BY M.N.MILLER MAY 12, 2023
Crater is a movie built purely for evergreen streaming use for decades. A bottleneck film with a limited cast and underrated special effects, the film is a coming-of-age tale with likable young actors but a script from the same recycled material we see in the genre year after year, no matter the setting.
We are well into the 23rd century, and the story follows Caleb Channing, an extraordinarily mature young man about to be shipped to Omega, a new planet colonized by Earthlings. You see, Caleb's father (played by Kid Cudi) died along with his mother years ago, and Caleb is the only member of his family left on the lunar colony. His father's last wish was for his son to visit a crater shrouded in mystery.
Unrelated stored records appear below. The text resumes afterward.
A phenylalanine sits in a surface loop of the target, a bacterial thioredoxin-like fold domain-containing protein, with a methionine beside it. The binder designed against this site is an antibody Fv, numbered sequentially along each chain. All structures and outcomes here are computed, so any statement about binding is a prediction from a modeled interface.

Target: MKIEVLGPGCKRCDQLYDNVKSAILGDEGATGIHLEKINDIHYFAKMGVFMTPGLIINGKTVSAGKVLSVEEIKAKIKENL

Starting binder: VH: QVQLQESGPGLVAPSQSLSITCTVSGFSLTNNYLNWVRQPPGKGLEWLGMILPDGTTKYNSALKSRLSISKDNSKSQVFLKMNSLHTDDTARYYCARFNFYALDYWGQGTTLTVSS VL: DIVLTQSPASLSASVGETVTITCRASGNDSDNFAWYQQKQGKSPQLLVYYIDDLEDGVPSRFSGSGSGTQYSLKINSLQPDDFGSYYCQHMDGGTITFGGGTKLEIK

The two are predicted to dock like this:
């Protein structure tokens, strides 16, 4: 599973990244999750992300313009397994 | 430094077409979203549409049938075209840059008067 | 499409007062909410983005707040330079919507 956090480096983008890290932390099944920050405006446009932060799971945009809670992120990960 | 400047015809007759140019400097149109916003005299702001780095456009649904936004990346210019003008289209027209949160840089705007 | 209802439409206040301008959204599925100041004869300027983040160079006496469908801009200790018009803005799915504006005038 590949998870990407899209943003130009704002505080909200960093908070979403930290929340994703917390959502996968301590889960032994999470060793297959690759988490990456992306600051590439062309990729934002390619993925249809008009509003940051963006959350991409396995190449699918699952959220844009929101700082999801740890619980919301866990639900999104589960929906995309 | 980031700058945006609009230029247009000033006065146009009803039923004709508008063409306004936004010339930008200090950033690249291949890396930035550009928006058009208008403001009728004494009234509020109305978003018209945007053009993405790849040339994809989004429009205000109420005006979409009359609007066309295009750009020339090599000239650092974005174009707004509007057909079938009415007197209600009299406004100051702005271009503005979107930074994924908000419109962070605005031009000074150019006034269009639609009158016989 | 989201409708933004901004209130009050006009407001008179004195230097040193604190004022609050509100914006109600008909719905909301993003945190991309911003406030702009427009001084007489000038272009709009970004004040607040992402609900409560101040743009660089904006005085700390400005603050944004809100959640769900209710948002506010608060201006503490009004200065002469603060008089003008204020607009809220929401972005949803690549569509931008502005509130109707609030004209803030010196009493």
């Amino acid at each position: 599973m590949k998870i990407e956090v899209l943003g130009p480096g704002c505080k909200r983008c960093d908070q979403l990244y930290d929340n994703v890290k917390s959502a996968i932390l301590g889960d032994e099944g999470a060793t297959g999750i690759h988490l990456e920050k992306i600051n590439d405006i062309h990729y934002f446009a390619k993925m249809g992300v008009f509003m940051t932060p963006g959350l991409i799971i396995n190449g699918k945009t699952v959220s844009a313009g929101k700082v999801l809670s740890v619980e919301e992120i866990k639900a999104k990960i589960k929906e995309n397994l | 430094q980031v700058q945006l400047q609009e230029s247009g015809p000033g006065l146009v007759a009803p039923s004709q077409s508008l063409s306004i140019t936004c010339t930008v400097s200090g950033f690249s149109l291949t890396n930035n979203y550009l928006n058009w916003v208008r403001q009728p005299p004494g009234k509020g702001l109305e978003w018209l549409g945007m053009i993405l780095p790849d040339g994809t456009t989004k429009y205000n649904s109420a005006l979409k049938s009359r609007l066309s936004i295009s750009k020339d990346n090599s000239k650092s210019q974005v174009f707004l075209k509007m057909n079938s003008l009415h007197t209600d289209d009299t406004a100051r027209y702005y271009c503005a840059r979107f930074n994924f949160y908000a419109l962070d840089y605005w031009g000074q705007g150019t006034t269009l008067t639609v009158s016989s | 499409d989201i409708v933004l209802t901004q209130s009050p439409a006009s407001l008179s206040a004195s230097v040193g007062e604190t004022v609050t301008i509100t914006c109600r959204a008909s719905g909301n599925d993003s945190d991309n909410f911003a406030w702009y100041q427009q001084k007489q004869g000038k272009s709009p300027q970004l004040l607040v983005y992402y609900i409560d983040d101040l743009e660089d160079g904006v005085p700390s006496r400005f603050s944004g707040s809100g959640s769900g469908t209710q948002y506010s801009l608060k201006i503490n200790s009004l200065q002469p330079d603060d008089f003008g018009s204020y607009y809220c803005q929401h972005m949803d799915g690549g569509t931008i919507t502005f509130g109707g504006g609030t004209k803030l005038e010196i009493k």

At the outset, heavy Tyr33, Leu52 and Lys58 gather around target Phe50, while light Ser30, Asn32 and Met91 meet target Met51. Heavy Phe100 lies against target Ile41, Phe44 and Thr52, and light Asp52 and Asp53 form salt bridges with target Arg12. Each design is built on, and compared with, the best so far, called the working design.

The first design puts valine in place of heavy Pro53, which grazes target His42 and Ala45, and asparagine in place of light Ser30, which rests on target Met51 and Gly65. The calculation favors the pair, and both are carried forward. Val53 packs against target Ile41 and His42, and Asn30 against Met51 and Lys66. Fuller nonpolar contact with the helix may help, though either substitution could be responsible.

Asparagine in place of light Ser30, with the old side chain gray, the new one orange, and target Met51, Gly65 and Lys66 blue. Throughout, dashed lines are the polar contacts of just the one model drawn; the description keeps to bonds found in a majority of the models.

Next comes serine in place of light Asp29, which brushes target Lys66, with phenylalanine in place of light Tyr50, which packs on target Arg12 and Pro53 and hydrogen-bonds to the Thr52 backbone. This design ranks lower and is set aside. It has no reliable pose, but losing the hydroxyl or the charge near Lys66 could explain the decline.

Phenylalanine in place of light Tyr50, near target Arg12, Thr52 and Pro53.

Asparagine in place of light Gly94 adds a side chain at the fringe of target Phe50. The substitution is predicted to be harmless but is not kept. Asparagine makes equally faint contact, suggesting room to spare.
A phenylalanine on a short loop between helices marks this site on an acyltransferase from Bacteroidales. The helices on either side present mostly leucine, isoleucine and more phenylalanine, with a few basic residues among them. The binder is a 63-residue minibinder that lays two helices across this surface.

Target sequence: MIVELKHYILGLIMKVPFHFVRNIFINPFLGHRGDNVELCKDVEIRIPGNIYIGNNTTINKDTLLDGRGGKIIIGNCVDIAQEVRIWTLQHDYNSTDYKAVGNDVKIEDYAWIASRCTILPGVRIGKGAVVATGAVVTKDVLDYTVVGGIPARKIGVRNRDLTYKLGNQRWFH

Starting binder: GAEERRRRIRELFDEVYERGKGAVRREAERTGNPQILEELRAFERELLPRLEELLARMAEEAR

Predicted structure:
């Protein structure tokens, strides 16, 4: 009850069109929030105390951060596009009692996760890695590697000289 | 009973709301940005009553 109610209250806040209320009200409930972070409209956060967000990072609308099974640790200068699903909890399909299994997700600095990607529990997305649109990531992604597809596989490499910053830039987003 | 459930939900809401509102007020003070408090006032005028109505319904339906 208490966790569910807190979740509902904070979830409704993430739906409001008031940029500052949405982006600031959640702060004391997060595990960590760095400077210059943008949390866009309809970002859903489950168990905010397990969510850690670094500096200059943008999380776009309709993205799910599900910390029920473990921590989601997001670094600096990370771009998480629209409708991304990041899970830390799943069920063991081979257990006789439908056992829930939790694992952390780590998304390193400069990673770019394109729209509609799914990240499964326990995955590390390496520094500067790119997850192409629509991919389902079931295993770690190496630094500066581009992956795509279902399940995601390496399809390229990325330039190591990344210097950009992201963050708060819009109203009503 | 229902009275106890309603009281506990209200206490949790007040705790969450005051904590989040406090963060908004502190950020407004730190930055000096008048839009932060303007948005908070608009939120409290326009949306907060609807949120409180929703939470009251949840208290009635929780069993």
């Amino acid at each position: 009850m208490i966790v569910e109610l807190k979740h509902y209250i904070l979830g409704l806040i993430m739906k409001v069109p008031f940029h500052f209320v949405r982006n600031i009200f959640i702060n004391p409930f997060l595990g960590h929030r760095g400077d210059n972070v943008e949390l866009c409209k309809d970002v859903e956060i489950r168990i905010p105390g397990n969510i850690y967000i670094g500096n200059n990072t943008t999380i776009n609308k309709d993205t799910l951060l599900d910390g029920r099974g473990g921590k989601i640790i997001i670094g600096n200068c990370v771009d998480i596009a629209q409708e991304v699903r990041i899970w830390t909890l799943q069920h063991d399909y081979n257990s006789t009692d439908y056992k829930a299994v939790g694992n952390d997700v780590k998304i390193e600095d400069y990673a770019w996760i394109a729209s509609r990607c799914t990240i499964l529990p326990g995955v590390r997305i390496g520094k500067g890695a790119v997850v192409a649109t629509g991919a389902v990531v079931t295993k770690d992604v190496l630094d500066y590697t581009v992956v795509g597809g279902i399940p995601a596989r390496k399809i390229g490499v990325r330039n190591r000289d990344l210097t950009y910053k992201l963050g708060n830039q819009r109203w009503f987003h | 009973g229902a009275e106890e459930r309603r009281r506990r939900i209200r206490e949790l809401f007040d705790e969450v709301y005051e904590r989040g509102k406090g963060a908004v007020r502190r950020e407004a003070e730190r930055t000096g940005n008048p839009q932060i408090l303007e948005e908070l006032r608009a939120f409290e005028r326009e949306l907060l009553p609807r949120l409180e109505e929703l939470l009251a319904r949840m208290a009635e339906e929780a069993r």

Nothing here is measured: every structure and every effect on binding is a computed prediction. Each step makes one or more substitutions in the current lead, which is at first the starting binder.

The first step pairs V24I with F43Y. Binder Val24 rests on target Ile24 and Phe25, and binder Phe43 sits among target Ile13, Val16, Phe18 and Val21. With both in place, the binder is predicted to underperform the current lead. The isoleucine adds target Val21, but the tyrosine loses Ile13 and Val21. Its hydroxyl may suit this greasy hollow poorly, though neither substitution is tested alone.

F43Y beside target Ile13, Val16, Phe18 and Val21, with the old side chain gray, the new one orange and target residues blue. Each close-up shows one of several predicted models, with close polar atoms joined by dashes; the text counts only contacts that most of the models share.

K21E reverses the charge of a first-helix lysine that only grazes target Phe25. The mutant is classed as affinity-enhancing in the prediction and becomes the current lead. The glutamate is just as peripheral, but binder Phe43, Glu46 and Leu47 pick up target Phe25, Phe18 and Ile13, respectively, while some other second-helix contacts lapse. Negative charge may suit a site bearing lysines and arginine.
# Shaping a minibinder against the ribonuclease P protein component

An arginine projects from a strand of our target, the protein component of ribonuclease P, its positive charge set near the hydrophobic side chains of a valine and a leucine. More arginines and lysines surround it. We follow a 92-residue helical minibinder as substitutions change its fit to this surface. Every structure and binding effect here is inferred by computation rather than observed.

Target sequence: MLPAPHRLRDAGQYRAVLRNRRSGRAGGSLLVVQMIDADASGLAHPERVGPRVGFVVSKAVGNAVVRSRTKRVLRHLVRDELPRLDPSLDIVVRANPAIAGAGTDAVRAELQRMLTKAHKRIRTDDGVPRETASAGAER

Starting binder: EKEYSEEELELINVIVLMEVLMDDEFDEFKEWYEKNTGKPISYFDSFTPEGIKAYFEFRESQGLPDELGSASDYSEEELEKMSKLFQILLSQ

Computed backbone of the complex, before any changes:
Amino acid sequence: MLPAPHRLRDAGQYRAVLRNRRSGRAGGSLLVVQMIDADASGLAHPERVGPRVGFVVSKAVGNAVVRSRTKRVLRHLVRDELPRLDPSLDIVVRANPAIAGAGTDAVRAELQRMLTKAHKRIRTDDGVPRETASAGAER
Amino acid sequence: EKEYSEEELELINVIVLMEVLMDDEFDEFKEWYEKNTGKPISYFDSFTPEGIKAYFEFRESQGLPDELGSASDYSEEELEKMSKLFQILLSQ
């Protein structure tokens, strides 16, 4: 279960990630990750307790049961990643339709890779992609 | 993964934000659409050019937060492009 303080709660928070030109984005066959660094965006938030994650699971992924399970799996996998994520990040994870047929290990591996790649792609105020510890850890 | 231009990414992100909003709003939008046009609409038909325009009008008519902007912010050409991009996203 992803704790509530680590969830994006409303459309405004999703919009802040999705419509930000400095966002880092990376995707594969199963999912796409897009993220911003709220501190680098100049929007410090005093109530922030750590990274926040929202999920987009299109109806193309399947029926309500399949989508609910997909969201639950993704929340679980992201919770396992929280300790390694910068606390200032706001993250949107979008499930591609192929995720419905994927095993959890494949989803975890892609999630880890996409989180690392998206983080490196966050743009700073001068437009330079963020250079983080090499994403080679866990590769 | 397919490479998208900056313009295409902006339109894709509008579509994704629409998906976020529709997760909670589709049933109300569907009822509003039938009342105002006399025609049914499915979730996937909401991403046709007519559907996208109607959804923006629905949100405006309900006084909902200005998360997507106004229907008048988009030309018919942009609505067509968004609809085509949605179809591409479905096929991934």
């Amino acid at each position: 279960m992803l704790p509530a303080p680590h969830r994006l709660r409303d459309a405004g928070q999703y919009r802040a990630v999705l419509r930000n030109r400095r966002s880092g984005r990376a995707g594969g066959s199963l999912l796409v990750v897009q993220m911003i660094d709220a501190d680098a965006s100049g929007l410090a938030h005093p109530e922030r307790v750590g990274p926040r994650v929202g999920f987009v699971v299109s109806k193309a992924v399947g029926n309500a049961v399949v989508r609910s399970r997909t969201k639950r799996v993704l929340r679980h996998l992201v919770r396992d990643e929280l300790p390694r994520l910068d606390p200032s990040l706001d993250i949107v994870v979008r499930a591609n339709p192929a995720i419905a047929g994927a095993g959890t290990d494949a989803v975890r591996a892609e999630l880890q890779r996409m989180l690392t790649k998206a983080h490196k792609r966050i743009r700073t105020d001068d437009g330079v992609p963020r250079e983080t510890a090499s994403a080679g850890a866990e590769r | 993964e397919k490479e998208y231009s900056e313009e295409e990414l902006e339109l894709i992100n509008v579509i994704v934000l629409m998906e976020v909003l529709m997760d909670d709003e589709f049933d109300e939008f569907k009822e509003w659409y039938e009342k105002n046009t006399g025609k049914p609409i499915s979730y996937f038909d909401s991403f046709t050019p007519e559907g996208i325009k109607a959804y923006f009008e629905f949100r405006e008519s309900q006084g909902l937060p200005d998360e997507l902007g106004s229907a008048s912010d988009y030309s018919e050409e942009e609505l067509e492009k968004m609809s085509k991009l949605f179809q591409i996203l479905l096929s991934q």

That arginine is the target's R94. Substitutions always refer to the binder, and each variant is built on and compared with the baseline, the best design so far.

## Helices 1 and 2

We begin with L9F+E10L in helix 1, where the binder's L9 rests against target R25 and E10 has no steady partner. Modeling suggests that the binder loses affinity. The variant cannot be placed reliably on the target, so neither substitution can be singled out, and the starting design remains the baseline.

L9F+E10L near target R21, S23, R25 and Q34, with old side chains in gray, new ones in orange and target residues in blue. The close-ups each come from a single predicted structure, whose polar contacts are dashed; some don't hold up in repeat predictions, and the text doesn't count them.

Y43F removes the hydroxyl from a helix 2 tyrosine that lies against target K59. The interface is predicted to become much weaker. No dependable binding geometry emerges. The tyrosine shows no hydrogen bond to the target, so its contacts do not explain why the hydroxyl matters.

Caleb doesn't want to go because he will be cryogenically frozen, and the trip takes seventy-five years. By the time his friends make it over, they will be old, if not dead. That includes his best friend Dylan (Billy Barratt) and their inner circle, which consists of the ever-anxious Borney (Orson Hong) and Marcus (Thomas Boyce), who has health issues.
Adding to the genre cliches and throwing a monkey wrench into the equation is Addison (Mckenna Grace), a wise young woman passionate about helping the disadvantaged lunar colony populations. They recruit Addison to help them steal a rover so they can visit the legendary crater and create a lasting memory before Caleb leaves them for good.
Kyle Patrick Alvarez was an odd choice to direct Crater. The man is responsible for heavy-handed emotional efforts like 2015’s The Stanford Prison Experiment and Netflix’s 13 Reasons Why, which doesn't precisely scream "mouse-approved family film". Perhaps this is an effort to get something more mainstream on his resume.
The script from John Griffin delves extraordinarily little into actual human emotion, especially for young adult characters going through such heavy traumatic moments. Griffin’s writing is full of tropes, including Grace’s Addison apologizing three times for things she didn’t know about and her uptight character.
The characters are two-dimensional and hollow. You also have these kids inconsistently acting like adults when they should be acting like the adolescents they are. There are also inexplicable moments that don’t make sense, like why the crater is there in the first place, or when coming up on a model home, it appears it is being pumped full of oxygen despite being abandoned for decades.
Crater’s aspirations are greater than its execution. A film made for the cinematic search engine optimization age that may have lasting legs, the story is dull and stagnant when it should be nothing but extraordinary. Crater takes itself too seriously.